• Try it
From the line holding "I102F is shown" through the line holding "Y32L replaced the" below, write out every line exactly; include both of those lines and drop the pictures.

• Given records
╭──

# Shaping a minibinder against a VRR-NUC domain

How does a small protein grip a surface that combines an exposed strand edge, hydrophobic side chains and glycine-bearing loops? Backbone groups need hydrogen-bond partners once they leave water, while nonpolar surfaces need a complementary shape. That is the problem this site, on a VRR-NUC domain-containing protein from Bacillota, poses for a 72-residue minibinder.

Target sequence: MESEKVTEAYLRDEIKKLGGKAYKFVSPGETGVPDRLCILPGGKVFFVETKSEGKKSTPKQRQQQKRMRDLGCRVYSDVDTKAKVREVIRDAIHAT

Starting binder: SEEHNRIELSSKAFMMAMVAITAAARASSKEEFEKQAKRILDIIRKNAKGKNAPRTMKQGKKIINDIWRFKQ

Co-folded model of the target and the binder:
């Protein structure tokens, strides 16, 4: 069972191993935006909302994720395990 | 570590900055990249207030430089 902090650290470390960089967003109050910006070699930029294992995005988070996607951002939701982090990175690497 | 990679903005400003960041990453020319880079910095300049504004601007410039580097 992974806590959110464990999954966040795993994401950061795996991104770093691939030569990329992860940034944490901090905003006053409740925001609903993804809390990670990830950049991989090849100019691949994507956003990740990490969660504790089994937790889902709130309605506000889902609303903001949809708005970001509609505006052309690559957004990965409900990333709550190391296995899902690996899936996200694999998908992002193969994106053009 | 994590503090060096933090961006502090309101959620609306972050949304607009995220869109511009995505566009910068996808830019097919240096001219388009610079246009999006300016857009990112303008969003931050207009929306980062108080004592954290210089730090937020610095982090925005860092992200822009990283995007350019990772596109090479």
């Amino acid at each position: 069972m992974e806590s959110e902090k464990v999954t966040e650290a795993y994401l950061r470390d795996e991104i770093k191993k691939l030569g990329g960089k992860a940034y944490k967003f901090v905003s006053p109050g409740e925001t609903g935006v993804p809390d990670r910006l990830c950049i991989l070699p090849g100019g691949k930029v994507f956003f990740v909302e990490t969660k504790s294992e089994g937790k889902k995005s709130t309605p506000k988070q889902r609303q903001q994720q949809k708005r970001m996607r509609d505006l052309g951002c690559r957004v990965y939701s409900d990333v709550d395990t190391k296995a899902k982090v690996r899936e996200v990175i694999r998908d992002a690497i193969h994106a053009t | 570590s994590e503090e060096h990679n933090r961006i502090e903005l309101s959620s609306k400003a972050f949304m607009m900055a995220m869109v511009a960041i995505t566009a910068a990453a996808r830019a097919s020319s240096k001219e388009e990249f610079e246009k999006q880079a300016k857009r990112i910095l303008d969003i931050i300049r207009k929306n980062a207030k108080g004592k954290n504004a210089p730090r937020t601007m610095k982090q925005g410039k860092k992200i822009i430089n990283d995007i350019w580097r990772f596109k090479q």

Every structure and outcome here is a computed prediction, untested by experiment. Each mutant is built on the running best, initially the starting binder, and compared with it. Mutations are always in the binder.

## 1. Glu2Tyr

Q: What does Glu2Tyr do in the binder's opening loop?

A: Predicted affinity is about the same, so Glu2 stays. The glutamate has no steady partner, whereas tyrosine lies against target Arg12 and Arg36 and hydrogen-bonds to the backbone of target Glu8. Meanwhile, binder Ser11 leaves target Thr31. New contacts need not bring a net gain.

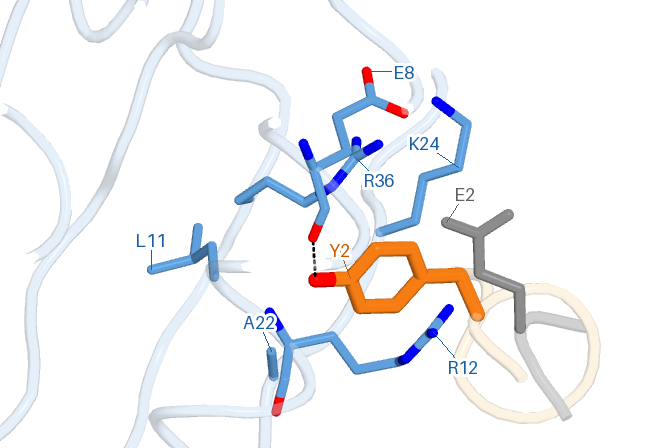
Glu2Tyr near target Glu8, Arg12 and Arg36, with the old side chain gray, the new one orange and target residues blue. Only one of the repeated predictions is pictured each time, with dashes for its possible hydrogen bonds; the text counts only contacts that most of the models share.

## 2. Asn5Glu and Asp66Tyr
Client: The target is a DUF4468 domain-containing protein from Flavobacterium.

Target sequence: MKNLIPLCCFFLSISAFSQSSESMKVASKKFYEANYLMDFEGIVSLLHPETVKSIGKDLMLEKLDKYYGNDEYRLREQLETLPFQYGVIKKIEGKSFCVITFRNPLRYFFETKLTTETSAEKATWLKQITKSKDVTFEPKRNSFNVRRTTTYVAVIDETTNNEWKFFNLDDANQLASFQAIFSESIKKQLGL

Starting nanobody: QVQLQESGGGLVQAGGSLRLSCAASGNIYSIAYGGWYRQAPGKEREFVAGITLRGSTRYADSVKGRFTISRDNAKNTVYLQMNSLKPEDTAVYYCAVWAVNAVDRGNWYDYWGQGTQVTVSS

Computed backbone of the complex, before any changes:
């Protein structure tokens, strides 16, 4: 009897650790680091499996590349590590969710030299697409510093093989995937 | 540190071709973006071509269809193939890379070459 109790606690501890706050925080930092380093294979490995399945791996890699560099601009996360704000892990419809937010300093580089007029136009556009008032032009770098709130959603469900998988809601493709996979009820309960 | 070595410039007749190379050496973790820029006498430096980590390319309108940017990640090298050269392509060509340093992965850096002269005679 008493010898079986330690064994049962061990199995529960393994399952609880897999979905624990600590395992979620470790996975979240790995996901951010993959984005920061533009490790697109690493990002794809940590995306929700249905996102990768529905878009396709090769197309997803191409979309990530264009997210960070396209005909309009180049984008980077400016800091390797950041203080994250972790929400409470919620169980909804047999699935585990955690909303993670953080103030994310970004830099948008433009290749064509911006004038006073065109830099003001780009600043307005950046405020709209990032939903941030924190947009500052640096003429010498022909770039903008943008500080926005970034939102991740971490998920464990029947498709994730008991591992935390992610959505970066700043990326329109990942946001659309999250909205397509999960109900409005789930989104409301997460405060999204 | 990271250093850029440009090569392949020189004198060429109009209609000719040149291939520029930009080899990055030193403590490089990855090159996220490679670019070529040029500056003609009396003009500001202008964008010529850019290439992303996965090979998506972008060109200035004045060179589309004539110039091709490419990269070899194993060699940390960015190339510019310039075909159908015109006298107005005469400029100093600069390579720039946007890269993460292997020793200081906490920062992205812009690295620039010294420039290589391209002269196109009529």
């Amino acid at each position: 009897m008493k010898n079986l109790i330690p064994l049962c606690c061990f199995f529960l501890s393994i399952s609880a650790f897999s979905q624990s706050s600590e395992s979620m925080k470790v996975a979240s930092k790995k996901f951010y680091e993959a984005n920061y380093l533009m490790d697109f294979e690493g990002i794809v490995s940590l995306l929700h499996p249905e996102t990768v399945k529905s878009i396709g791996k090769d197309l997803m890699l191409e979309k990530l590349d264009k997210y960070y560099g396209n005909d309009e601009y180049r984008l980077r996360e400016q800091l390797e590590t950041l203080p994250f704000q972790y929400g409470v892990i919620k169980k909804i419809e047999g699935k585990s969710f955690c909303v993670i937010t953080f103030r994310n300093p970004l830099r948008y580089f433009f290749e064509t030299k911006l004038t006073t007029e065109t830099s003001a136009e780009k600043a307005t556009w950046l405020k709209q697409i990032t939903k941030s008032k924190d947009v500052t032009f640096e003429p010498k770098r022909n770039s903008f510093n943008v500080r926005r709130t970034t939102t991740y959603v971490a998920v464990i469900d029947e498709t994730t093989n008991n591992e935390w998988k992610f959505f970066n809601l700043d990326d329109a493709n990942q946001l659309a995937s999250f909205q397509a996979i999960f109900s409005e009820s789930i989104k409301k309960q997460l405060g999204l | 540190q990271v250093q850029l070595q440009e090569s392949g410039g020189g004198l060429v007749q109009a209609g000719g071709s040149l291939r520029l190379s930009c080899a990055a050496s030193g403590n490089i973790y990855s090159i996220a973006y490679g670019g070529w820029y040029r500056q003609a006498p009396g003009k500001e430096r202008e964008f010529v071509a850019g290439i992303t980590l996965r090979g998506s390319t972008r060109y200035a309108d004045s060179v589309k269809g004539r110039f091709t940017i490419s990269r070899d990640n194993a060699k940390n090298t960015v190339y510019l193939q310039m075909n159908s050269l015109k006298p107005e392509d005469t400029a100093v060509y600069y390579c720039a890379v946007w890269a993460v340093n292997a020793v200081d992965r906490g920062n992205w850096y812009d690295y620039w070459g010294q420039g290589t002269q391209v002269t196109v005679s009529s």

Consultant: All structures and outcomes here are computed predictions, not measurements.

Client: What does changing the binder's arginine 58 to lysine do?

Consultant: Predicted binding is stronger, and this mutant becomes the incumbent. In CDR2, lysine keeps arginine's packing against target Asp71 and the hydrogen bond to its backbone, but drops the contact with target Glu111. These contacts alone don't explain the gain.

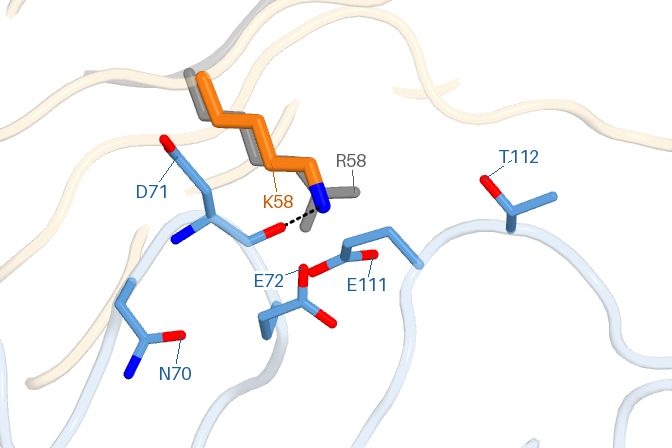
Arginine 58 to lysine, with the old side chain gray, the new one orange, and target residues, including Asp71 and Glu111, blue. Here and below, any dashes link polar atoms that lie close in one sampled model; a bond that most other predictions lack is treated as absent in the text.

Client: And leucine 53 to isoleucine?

╰──
╭──

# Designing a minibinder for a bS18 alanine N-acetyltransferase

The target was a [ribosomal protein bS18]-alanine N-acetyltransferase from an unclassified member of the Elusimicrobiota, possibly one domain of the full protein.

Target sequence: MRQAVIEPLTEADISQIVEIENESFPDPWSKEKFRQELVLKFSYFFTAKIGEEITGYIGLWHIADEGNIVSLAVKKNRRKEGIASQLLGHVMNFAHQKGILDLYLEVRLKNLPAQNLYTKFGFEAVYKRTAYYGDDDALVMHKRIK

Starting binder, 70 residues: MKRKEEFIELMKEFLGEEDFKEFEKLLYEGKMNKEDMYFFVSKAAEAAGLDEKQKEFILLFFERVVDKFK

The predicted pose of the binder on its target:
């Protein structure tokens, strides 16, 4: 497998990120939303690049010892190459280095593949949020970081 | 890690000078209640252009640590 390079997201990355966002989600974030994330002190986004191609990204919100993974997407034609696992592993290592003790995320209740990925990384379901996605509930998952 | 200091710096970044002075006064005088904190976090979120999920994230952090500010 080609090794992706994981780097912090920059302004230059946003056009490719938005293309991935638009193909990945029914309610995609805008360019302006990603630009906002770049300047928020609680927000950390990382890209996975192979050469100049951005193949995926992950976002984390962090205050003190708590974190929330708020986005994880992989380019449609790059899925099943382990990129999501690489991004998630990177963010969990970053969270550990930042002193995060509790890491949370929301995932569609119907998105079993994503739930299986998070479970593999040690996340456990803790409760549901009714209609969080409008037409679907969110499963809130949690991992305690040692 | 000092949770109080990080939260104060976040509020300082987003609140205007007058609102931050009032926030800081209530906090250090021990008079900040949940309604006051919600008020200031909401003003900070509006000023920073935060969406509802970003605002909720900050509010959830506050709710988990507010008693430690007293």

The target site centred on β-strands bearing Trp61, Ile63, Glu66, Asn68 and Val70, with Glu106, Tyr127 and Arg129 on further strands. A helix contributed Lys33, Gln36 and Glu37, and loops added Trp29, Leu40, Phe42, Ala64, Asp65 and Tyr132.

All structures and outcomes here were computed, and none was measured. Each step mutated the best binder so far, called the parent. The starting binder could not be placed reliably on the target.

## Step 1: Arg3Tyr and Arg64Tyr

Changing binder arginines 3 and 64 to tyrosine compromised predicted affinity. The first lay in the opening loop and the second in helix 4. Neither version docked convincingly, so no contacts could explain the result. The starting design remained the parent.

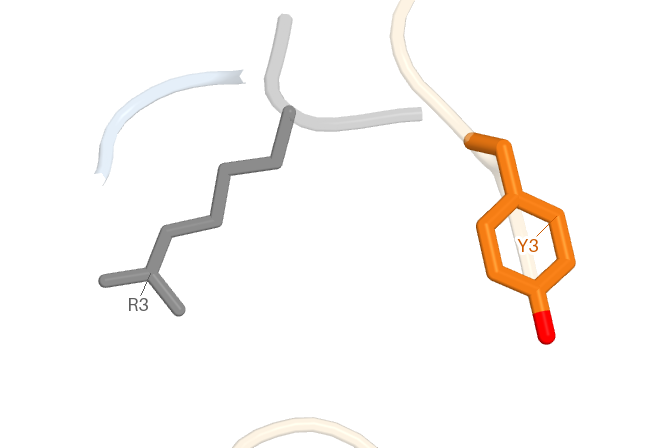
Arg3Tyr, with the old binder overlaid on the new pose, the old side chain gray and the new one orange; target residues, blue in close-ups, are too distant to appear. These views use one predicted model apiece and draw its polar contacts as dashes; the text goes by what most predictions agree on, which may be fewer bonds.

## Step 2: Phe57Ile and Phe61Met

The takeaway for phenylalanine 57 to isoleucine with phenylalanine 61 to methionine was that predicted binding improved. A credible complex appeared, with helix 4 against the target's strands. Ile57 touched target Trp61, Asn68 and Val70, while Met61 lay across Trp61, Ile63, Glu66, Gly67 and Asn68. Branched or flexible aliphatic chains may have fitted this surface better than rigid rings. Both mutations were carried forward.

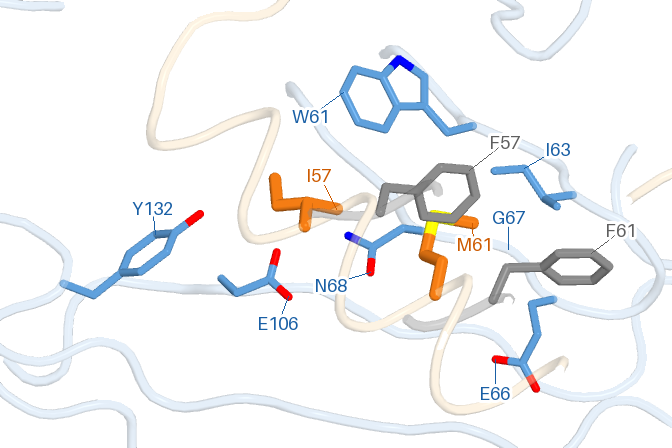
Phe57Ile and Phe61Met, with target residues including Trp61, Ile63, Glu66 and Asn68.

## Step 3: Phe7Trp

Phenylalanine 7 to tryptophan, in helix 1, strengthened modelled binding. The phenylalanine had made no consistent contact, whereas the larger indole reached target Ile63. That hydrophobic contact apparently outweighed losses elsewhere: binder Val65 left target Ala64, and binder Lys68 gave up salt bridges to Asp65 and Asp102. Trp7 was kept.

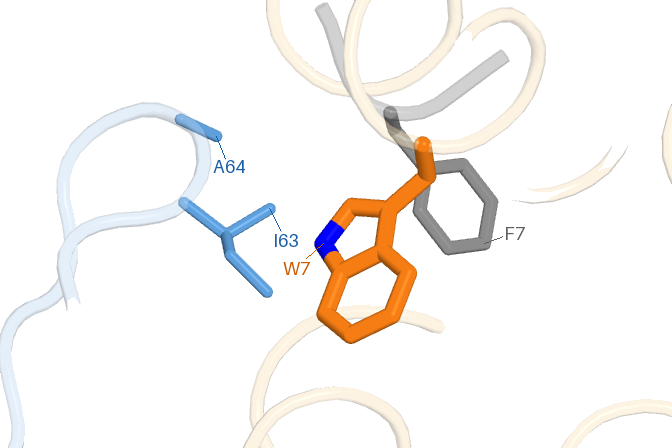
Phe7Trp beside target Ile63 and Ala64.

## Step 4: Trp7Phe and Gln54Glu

╰──
╭──

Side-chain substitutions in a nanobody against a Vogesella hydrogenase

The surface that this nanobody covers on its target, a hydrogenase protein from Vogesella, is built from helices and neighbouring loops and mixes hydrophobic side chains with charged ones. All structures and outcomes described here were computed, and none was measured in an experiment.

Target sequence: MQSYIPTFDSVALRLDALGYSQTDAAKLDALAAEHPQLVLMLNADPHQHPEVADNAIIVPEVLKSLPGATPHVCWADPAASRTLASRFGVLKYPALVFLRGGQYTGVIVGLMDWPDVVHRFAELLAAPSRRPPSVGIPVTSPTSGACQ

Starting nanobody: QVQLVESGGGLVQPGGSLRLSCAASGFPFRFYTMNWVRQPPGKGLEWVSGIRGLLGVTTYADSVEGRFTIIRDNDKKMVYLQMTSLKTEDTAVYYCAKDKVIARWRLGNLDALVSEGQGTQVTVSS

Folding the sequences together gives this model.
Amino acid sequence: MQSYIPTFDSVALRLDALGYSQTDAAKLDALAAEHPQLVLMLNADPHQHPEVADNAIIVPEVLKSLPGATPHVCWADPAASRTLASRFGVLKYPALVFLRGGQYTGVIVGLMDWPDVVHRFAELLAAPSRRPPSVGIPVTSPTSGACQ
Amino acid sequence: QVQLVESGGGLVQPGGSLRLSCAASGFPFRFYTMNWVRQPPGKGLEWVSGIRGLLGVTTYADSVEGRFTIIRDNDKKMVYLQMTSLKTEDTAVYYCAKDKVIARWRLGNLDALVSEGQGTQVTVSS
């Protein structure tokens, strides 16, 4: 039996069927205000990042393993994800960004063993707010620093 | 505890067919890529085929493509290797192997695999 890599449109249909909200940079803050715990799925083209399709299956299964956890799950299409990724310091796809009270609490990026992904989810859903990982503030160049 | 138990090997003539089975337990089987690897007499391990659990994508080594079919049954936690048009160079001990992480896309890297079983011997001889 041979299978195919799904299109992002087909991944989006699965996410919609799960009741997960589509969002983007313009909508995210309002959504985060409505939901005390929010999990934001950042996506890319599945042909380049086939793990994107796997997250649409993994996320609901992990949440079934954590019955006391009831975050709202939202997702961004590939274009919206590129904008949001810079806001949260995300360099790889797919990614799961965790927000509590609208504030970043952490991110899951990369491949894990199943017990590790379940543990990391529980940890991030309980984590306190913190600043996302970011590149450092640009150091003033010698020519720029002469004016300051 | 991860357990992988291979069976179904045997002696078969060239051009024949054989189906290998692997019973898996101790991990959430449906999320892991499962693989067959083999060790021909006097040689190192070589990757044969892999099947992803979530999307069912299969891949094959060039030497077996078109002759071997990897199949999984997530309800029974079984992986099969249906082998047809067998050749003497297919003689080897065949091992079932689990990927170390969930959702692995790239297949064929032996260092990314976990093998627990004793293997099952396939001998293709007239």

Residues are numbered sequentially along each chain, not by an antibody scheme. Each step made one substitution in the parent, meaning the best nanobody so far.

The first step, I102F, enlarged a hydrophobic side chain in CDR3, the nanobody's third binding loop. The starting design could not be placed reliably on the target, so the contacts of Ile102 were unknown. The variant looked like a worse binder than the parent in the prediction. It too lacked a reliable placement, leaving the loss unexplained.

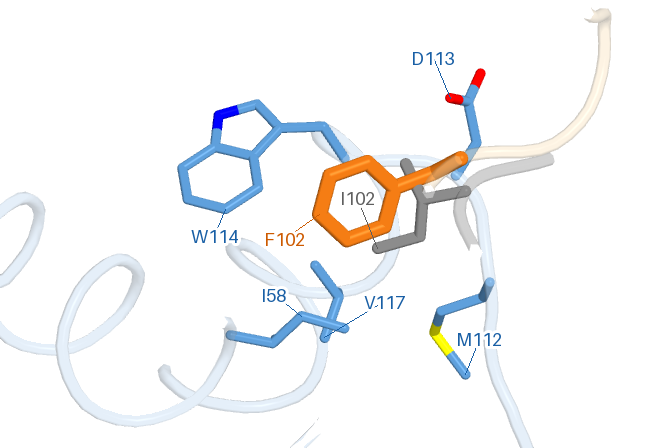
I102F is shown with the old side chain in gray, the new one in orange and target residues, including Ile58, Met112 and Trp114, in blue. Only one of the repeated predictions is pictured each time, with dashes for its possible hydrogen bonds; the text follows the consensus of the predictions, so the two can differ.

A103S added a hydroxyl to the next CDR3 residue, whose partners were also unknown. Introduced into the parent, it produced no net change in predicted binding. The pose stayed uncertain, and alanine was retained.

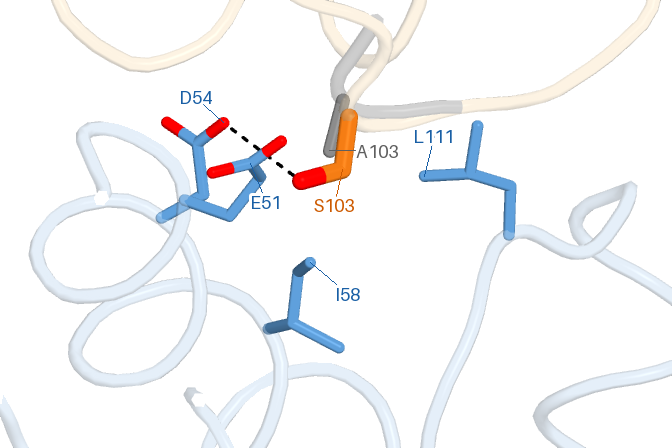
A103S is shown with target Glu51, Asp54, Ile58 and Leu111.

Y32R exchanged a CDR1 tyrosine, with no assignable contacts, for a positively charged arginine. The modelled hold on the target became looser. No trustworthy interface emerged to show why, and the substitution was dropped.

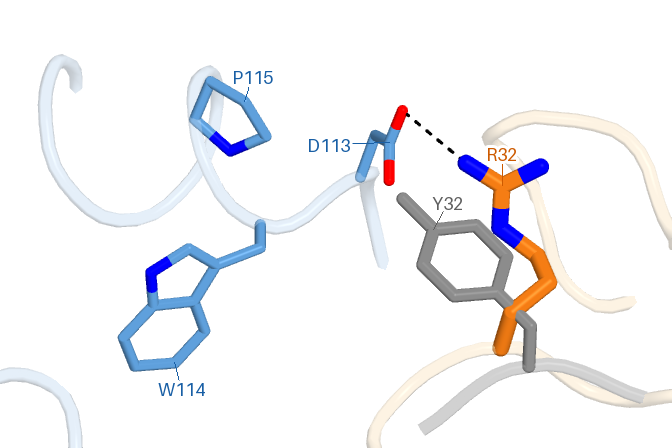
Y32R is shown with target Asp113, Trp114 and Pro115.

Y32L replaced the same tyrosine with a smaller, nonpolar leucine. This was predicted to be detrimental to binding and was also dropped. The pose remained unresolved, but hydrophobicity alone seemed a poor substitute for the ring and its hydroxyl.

╰──

• Exercise solution
I102F is shown with the old side chain in gray, the new one in orange and target residues, including Ile58, Met112 and Trp114, in blue. Only one of the repeated predictions is pictured each time, with dashes for its possible hydrogen bonds; the text follows the consensus of the predictions, so the two can differ.

A103S added a hydroxyl to the next CDR3 residue, whose partners were also unknown. Introduced into the parent, it produced no net change in predicted binding. The pose stayed uncertain, and alanine was retained.

A103S is shown with target Glu51, Asp54, Ile58 and Leu111.

Y32R exchanged a CDR1 tyrosine, with no assignable contacts, for a positively charged arginine. The modelled hold on the target became looser. No trustworthy interface emerged to show why, and the substitution was dropped.

Y32R is shown with target Asp113, Trp114 and Pro115.

Y32L replaced the same tyrosine with a smaller, nonpolar leucine. This was predicted to be detrimental to binding and was also dropped. The pose remained unresolved, but hydrophobicity alone seemed a poor substitute for the ring and its hydroxyl.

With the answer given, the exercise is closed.